Carbon Capture and Storage or Sequestration typically conjures images of the injection of carbon into a suitable underground cavity, with appropriate geological characteristics. The CO2 captured is then permanently trapped within these cavities. As shown in the diagram below, there are a number of types of cavities or geological structures that can be used.
Source: IPCC Special report on SRCCS
Options 2 and 4 above make use of CO2 as an input in an industrial process; namely to assist with the recovery of oil, gas or coal bed methane. CO2 is injected and the pressure assists in forcing more fuel upwards. Effectively this is storing CO2 to assist with accessing more fossil fuels which will result in more CO2. However, the use of CO2 helps to decrease the net emissions in the overall process, based on the assumption that the oil would have been accessed in the first place. If pressurised CO2 is injected into the cavity after the completed depletion of the reservoir, it could also be considered to be a net sink.
Option 3 involves the injection of CO2 into a saline, or brine, solution. This is water that is rich in minerals, and unsuitable for agricultural purposes. This may not be suitable for areas aiming to access geothermal potential of underground water deposits.
This involves the formation of stable carbonate materials through controlled chemical reactions with calcium or magnesium compounds. The output of this process can be used in construction or building projects, and the carbon is permanently trapped. There are naturally challenges associated with this process, not least of which is the mining required for the minerals to be used as inputs to the process. The capture of carbon and the chemical process itself requires energy. The IPCC considers that such a facility would require 60-180% more energy than a power facility without carbon capture or mineral carbonation processes.
SOURCE: IPCC SPECIAL REPORT ON SRCCS
CO2 is used as an input in a number of industrial processes. The potential for diverting CO2 captured and using this in such processes is being explored. One of the key considerations relates to the resulting industrial output, and whether the CO2 remains permanently stored therein.
Excluding CO2 as an input in enhanced oil recovery (discussed above), CO2 is also used as a reagent in fertiliser manufacture, methanol production or is used for other applications, such as a refrigerant, in fire extinguishers, in soft drink carbonisation, in plastics production or in algae cultivation. As the IPCC indicates in their special report on CCS (link above),_ “as a measure for mitigating climate change, this option is meaningful only if the quantity and duration of CO2 stored are significant, and if there is a real net reduction of CO2 emissions. The typical lifetime of most of the CO2 currently used by industrial processes has storage times of only days to months. The stored carbon is then degraded to CO2 and again emitted to the atmosphere. Such short time scales do not contribute meaningfully to climate change mitigation.” _
Given that nearly half of all carbon capture and storage is expected to be within the industrial sector (including EOR), it is important that the effectiveness of the solutions are considered and monitored. Particularly as the IPCC states that, “in view of the low fraction of CO2 retained, the small volumes used and the possibility that substitution may lead to increases in CO2 emissions, it can be concluded that the contribution of industrial uses of captured CO2 to climate change mitigation is expected to be small.”

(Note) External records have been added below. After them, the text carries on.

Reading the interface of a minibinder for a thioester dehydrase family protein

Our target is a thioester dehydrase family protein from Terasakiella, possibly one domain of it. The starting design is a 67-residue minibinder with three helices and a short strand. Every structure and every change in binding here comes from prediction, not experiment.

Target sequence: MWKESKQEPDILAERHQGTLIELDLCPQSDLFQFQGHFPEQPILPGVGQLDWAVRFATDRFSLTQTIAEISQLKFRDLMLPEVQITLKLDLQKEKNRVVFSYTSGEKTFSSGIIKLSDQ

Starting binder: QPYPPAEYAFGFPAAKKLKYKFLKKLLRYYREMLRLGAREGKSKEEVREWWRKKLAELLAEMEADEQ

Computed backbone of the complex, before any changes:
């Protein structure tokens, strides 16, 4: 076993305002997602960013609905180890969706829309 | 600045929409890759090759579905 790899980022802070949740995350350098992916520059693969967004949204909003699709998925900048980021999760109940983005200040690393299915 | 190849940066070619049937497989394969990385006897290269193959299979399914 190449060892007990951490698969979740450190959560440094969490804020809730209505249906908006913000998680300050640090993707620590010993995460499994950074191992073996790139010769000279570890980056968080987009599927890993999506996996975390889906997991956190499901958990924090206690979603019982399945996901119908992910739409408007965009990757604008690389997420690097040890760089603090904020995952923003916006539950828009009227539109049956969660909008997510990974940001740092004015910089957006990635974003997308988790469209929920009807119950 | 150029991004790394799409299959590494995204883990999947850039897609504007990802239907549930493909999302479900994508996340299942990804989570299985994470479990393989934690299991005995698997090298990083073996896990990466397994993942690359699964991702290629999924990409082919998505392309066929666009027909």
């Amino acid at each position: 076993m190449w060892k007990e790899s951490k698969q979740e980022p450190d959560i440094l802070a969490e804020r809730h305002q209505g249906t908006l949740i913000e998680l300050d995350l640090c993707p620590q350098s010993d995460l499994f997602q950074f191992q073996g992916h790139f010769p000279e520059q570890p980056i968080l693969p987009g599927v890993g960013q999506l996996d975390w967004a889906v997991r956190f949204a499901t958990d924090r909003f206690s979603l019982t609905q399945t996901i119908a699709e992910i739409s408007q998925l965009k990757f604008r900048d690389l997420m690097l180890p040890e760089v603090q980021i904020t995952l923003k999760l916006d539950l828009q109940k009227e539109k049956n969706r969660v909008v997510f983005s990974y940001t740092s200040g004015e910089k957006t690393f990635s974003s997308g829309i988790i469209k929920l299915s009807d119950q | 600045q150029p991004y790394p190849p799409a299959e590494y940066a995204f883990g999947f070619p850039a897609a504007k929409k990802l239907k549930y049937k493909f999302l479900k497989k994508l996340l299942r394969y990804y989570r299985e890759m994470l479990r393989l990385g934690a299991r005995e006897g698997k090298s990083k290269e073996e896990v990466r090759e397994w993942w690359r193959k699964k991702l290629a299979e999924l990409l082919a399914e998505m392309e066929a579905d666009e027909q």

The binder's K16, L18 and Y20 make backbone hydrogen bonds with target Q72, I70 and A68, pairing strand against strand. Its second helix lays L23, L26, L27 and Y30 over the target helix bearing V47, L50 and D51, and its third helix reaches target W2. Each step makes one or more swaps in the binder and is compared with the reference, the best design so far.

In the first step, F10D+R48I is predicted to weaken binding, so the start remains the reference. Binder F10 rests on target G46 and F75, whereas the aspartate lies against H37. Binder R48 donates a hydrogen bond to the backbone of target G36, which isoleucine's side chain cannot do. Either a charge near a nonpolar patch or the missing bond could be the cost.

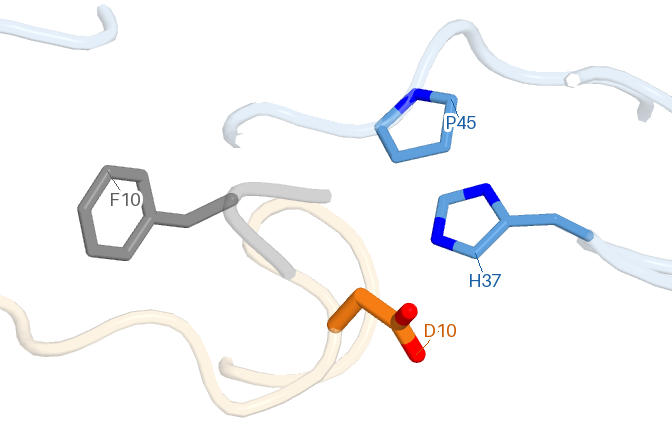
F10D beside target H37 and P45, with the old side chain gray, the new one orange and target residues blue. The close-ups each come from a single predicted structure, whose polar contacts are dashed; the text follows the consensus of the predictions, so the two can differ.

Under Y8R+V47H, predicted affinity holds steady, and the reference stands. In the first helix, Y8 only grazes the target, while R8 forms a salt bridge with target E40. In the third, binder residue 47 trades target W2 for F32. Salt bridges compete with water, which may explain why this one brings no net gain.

[Source: IEA Energy Technology Perspectives 2015 presentation]
Where this becomes important is in the cost of the overall CCS system. Where CO2 is considered to be an input into an industrial process, the cost of separating carbon at a power station can be offset against its value in the process. Storage for the sake of storage (e.g. underground storage without EOR applications) cannot be offset, unless other energy generation options are suitably priced for carbon.